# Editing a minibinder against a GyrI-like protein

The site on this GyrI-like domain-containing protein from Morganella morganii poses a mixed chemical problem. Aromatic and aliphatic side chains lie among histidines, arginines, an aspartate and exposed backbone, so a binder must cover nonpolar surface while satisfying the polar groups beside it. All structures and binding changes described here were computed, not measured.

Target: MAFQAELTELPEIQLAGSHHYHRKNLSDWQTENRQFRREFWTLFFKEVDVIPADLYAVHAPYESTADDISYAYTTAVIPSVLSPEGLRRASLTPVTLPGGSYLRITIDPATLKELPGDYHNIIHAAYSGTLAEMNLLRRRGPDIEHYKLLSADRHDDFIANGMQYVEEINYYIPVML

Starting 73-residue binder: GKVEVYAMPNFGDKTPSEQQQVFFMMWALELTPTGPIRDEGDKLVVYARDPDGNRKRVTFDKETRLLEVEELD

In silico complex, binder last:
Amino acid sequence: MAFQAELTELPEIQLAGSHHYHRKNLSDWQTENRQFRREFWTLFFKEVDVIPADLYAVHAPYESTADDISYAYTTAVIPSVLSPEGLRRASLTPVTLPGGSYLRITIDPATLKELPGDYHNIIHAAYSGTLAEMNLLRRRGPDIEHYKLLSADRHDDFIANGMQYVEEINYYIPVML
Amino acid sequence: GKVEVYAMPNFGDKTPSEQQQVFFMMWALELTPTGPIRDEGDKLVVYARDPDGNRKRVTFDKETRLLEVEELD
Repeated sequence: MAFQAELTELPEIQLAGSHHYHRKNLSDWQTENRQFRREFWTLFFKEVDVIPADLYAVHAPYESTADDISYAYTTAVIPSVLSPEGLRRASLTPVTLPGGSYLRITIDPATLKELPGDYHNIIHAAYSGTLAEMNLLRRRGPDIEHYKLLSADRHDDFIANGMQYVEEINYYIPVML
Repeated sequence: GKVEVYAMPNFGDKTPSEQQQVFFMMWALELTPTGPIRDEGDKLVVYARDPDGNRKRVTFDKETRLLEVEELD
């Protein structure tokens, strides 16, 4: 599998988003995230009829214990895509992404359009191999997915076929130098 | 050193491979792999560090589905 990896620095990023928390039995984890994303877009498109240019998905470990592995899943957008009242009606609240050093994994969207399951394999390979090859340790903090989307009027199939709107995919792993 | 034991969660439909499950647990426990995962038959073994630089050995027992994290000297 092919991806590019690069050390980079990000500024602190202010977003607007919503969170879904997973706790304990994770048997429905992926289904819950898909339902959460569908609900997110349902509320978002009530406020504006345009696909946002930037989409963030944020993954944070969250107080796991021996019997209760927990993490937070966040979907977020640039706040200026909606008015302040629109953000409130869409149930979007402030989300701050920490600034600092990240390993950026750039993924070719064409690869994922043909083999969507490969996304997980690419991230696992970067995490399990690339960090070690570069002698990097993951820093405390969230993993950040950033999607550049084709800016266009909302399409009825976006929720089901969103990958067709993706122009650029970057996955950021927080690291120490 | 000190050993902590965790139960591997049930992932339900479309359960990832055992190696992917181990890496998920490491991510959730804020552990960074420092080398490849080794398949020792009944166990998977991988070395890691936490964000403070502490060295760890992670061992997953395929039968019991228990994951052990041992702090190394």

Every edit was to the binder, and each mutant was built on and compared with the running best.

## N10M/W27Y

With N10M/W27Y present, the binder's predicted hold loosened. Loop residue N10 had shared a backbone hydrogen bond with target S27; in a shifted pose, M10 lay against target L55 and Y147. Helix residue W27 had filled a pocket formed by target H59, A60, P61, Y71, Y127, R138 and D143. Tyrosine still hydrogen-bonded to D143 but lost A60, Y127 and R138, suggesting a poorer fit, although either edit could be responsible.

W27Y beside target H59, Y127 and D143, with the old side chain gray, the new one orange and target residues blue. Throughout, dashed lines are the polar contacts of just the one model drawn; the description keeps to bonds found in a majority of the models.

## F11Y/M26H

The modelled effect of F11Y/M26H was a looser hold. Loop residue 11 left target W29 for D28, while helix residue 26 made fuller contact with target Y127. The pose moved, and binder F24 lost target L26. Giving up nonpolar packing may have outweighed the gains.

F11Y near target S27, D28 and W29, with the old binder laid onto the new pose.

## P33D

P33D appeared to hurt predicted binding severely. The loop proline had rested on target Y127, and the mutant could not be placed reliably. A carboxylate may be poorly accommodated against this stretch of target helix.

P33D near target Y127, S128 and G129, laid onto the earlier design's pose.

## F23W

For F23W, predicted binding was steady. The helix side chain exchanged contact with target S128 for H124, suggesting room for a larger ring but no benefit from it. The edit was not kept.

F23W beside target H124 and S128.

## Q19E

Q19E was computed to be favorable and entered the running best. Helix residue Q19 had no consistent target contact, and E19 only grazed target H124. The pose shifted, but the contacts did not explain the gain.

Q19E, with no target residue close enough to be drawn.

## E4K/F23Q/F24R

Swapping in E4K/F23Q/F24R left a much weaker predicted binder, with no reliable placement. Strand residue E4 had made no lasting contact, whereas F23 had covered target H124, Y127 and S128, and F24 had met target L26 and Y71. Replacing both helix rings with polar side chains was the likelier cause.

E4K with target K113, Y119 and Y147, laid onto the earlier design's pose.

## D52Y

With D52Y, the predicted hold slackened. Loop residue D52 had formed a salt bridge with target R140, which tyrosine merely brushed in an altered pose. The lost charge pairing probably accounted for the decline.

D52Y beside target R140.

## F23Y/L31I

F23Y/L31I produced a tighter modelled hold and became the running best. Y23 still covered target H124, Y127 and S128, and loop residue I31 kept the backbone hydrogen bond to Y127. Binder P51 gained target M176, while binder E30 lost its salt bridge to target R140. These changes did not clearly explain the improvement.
----
Exercise instructions —
For each line above that includes "left", make a copy.

Written answer —
The modelled effect of F11Y/M26H was a looser hold. Loop residue 11 left target W29 for D28, while helix residue 26 made fuller contact with target Y127. The pose moved, and binder F24 lost target L26. Giving up nonpolar packing may have outweighed the gains.
Swapping in E4K/F23Q/F24R left a much weaker predicted binder, with no reliable placement. Strand residue E4 had made no lasting contact, whereas F23 had covered target H124, Y127 and S128, and F24 had met target L26 and Y71. Replacing both helix rings with polar side chains was the likelier cause.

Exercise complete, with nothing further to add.